◆ Task details ◆
Restate verbatim the span of lines below between the line with "Step 4. How" and the line with "Step 9. Is binding impaired by HC L54N?", including those two lines, and only that span.

◆ Provided records ◆
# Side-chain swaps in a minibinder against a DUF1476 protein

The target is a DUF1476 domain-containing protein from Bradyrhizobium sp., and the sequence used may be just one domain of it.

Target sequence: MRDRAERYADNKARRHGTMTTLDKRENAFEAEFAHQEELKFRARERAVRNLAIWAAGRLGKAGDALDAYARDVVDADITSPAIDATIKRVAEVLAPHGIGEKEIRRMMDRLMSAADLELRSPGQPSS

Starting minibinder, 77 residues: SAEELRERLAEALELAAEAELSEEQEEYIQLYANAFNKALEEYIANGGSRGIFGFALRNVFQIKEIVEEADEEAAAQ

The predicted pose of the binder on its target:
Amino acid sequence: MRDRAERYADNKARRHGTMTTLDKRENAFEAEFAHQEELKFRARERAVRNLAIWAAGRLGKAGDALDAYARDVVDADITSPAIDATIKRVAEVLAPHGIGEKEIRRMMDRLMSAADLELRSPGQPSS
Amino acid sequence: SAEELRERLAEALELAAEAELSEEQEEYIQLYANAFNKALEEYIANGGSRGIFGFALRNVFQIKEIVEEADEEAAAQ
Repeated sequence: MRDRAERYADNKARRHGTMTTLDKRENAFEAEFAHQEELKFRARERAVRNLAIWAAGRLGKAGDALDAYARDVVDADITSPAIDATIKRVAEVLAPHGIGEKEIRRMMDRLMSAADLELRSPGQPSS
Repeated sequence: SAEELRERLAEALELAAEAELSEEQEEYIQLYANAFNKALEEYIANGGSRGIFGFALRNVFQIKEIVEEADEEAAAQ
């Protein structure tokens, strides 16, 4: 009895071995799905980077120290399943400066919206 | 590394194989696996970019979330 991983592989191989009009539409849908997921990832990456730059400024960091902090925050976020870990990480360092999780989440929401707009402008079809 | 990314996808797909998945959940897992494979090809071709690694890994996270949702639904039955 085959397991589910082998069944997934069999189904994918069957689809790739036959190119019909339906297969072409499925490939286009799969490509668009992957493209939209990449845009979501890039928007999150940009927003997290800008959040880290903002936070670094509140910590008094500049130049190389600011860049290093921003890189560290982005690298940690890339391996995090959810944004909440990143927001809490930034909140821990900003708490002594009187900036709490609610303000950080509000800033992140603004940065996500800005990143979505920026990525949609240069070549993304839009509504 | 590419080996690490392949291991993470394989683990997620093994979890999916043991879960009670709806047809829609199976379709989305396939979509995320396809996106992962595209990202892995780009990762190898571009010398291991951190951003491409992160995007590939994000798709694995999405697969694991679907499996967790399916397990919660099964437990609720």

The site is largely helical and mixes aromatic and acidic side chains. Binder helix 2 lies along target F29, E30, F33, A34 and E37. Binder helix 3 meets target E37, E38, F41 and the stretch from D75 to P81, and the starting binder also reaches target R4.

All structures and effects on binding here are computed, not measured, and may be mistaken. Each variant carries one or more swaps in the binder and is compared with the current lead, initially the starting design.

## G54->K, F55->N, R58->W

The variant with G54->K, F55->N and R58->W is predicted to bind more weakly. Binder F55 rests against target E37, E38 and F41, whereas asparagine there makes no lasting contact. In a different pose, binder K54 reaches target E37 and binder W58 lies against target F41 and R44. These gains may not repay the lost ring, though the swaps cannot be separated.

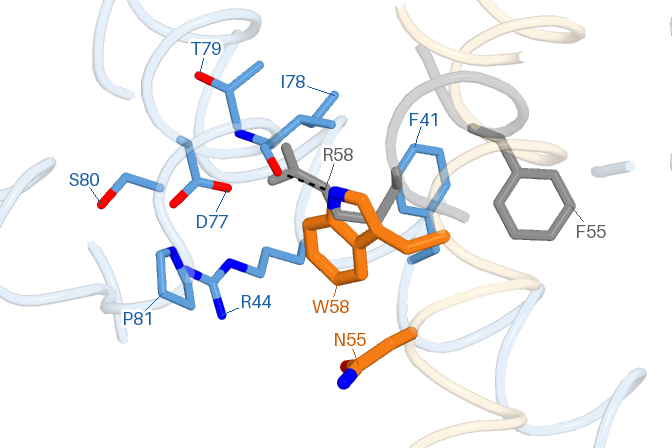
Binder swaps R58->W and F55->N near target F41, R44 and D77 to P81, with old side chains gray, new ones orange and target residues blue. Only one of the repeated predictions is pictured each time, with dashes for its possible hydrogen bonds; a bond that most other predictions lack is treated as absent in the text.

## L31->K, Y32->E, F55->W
...
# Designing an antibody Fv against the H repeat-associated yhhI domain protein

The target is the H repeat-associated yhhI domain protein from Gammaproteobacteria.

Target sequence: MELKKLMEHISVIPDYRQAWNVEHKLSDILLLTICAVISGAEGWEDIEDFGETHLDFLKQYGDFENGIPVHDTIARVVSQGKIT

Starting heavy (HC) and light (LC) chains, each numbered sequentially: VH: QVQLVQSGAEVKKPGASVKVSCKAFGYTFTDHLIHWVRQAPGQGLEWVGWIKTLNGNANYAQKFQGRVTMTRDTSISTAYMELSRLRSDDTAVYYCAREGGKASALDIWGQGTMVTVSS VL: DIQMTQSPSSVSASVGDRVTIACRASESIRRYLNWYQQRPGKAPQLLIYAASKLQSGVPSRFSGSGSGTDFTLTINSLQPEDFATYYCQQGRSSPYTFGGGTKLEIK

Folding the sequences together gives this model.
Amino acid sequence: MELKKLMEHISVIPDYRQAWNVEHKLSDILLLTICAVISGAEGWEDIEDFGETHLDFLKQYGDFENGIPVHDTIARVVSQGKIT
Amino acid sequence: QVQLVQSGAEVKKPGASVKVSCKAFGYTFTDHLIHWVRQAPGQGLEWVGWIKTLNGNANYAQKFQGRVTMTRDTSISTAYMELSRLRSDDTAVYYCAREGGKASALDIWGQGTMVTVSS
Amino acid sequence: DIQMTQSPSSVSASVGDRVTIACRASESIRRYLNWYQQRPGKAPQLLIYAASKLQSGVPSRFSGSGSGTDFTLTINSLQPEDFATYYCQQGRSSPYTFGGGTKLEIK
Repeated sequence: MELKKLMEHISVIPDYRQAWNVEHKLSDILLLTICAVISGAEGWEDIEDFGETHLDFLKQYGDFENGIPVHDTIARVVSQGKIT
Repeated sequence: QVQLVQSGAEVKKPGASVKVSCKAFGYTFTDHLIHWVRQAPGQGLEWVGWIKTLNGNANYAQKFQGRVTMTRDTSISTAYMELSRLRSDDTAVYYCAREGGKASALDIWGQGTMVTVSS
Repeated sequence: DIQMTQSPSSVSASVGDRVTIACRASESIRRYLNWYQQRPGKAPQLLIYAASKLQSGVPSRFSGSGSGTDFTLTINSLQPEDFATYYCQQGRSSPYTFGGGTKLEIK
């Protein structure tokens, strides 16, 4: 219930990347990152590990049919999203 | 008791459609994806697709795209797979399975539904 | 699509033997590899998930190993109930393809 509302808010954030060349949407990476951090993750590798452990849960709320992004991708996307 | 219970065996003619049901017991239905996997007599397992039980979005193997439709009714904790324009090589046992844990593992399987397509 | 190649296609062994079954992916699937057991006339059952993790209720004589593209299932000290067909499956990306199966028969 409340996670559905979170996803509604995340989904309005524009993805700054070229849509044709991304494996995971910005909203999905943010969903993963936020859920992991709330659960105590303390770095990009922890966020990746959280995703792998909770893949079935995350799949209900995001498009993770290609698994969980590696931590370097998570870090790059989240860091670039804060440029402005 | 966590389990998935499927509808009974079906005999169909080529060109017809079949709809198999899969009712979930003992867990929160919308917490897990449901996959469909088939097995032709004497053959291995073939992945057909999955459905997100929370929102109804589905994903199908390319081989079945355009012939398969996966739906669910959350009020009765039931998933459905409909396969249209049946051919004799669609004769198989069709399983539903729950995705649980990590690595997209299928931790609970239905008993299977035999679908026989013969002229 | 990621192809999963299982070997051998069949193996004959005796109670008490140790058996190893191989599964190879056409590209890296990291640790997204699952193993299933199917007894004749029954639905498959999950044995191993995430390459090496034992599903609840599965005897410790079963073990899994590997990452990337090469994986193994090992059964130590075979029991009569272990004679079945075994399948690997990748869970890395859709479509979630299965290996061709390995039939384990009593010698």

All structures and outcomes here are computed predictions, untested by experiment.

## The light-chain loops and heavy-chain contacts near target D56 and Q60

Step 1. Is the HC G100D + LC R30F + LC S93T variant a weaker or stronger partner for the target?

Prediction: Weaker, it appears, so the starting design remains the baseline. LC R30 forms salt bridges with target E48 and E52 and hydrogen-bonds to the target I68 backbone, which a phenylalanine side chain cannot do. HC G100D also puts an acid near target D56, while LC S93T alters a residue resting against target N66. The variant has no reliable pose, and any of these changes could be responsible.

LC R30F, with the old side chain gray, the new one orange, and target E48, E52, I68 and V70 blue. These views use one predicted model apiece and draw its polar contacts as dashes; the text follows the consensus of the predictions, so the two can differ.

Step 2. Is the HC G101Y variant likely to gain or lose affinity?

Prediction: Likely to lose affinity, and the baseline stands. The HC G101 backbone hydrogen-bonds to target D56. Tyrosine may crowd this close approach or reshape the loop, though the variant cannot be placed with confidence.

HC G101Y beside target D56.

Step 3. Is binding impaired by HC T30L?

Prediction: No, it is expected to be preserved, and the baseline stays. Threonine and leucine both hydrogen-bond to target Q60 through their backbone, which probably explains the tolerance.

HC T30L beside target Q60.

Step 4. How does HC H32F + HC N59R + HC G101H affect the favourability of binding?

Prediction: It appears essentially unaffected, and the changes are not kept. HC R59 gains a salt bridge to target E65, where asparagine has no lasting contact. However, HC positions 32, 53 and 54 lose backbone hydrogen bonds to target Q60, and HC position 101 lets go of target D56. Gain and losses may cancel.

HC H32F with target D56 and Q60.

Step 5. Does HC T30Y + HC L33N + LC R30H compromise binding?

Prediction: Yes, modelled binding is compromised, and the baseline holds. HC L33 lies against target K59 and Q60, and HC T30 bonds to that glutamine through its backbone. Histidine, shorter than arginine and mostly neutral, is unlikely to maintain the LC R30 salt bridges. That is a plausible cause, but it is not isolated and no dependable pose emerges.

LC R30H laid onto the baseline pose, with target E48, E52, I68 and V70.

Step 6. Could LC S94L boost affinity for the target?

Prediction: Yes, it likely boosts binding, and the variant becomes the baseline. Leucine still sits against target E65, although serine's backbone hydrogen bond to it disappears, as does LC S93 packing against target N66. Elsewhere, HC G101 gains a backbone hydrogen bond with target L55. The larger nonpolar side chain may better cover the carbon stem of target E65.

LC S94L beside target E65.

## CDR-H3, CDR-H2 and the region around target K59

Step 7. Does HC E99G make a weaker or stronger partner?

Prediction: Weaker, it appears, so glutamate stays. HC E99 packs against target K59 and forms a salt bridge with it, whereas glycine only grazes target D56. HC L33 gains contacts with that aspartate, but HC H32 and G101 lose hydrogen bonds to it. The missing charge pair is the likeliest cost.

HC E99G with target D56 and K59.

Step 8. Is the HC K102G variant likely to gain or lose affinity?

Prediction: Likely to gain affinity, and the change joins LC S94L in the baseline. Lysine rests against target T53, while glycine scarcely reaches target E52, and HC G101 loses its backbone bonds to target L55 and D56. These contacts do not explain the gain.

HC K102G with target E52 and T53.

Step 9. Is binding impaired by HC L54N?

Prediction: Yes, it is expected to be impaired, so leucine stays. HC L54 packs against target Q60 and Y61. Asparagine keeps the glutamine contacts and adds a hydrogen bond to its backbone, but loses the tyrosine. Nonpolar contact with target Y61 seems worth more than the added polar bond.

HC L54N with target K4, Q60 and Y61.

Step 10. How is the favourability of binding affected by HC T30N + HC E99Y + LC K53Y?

◆ Written response ◆
Step 4. How does HC H32F + HC N59R + HC G101H affect the favourability of binding?

Prediction: It appears essentially unaffected, and the changes are not kept. HC R59 gains a salt bridge to target E65, where asparagine has no lasting contact. However, HC positions 32, 53 and 54 lose backbone hydrogen bonds to target Q60, and HC position 101 lets go of target D56. Gain and losses may cancel.

HC H32F with target D56 and Q60.

Step 5. Does HC T30Y + HC L33N + LC R30H compromise binding?

Prediction: Yes, modelled binding is compromised, and the baseline holds. HC L33 lies against target K59 and Q60, and HC T30 bonds to that glutamine through its backbone. Histidine, shorter than arginine and mostly neutral, is unlikely to maintain the LC R30 salt bridges. That is a plausible cause, but it is not isolated and no dependable pose emerges.

LC R30H laid onto the baseline pose, with target E48, E52, I68 and V70.

Step 6. Could LC S94L boost affinity for the target?

Prediction: Yes, it likely boosts binding, and the variant becomes the baseline. Leucine still sits against target E65, although serine's backbone hydrogen bond to it disappears, as does LC S93 packing against target N66. Elsewhere, HC G101 gains a backbone hydrogen bond with target L55. The larger nonpolar side chain may better cover the carbon stem of target E65.

LC S94L beside target E65.

## CDR-H3, CDR-H2 and the region around target K59

Step 7. Does HC E99G make a weaker or stronger partner?

Prediction: Weaker, it appears, so glutamate stays. HC E99 packs against target K59 and forms a salt bridge with it, whereas glycine only grazes target D56. HC L33 gains contacts with that aspartate, but HC H32 and G101 lose hydrogen bonds to it. The missing charge pair is the likeliest cost.

HC E99G with target D56 and K59.

Step 8. Is the HC K102G variant likely to gain or lose affinity?

Prediction: Likely to gain affinity, and the change joins LC S94L in the baseline. Lysine rests against target T53, while glycine scarcely reaches target E52, and HC G101 loses its backbone bonds to target L55 and D56. These contacts do not explain the gain.

HC K102G with target E52 and T53.

Step 9. Is binding impaired by HC L54N?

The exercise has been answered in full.